Even though the AGC is a wonderful invention there are times when it's nice to be able to turn it off.  In order to make quantitative measurements of signal levels the gain needs to be constant from the antenna input terminals to the audio output terminals.  The "A" in AGC keeps this from happening.

Very few receivers today have an "off" position for the AGC but I've found it is possible to effectively turn it off by simply backing off on the RF gain control.  I'm almost ashamed to say that in all my years hamming I have just discovered this.   Here's how it works.

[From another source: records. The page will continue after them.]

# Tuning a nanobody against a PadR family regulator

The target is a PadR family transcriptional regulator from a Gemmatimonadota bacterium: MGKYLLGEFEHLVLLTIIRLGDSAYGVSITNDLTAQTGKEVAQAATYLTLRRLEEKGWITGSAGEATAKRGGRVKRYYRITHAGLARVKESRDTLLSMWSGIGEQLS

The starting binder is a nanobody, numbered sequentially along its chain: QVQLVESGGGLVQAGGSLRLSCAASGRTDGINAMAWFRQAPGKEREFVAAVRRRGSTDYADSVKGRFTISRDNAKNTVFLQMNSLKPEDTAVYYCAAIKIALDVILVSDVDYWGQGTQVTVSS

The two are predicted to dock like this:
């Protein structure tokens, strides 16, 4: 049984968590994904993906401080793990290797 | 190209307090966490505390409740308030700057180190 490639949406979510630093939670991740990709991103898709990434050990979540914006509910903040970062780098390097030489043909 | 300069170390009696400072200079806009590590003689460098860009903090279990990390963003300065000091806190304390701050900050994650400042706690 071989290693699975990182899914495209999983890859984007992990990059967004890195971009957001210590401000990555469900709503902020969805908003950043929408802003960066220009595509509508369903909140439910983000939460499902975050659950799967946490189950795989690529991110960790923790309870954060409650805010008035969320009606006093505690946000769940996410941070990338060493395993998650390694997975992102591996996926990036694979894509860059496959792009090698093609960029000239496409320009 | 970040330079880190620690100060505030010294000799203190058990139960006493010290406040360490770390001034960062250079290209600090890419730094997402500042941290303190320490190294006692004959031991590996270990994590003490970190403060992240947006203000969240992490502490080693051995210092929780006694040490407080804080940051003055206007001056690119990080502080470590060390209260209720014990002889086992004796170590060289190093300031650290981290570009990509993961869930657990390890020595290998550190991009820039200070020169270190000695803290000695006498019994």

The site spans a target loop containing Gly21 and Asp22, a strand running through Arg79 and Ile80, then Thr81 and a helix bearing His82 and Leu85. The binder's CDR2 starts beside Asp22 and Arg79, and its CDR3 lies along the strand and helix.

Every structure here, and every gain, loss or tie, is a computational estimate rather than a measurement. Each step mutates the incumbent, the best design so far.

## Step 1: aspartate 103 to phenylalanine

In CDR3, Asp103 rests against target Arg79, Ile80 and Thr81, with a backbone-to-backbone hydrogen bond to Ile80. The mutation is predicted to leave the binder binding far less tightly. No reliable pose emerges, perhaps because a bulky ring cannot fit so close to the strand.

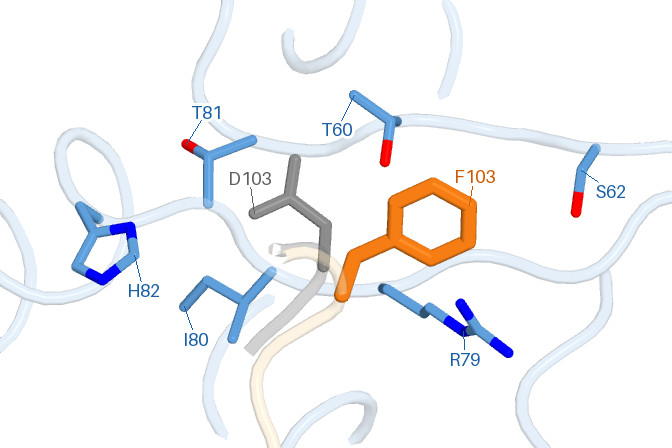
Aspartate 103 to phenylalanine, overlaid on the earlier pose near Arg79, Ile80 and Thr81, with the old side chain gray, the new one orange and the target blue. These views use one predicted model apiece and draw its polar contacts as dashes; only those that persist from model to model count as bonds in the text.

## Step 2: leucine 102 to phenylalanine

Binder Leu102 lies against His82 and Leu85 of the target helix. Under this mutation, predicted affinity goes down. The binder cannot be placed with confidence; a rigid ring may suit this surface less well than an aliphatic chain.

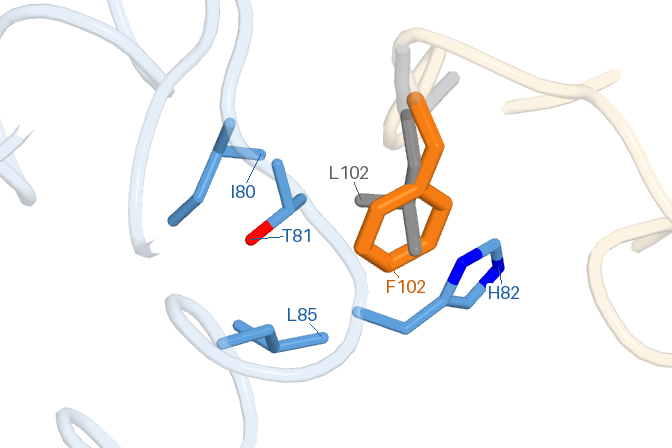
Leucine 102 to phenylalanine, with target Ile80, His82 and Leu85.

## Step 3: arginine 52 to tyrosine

Figure 1 is the AGC response curve made at Clifton Laboratories for a commercial grade receiver .  With the RF gain full on there is region from the noise floor up to a point called the "AGC knee" where receiver gain is linear.  At the knee the AGC kicks in and maintains a more-or-less constant audio output for an ever increasing RF input.  But, as the RF gain is backed off the knee moves to the right so that the linear region covers a much wider range and that's the fact we take advantage of to defeat the AGC.  If the knee is chosen carefully then all the signals likely to be received will be in the linear region.  It is always possible that a really strong signal will appear inside the bandpass to activate the AGC but for QRSS band conditions this is very unlikely.
Figure 1.  Receiver AGC Response Curve

As the RF gain on my TS-440 is reduced the S-meter moves up from the "peg" at S0 to higher and higher values...the higher it goes the wider the linear range.  I have found that S9 is a good set point.  To compensate for the drop in audio output I increase the audio gain.  Now you might think that in doing this that the SNR is being degraded but that's not the case.  While doing these experiments I keep track of the noise floor as well as the signal and the difference remains the same.  There is eventually a point where the signal is too weak to stay above the noise floor but for my system this is substantially above the S9 set point.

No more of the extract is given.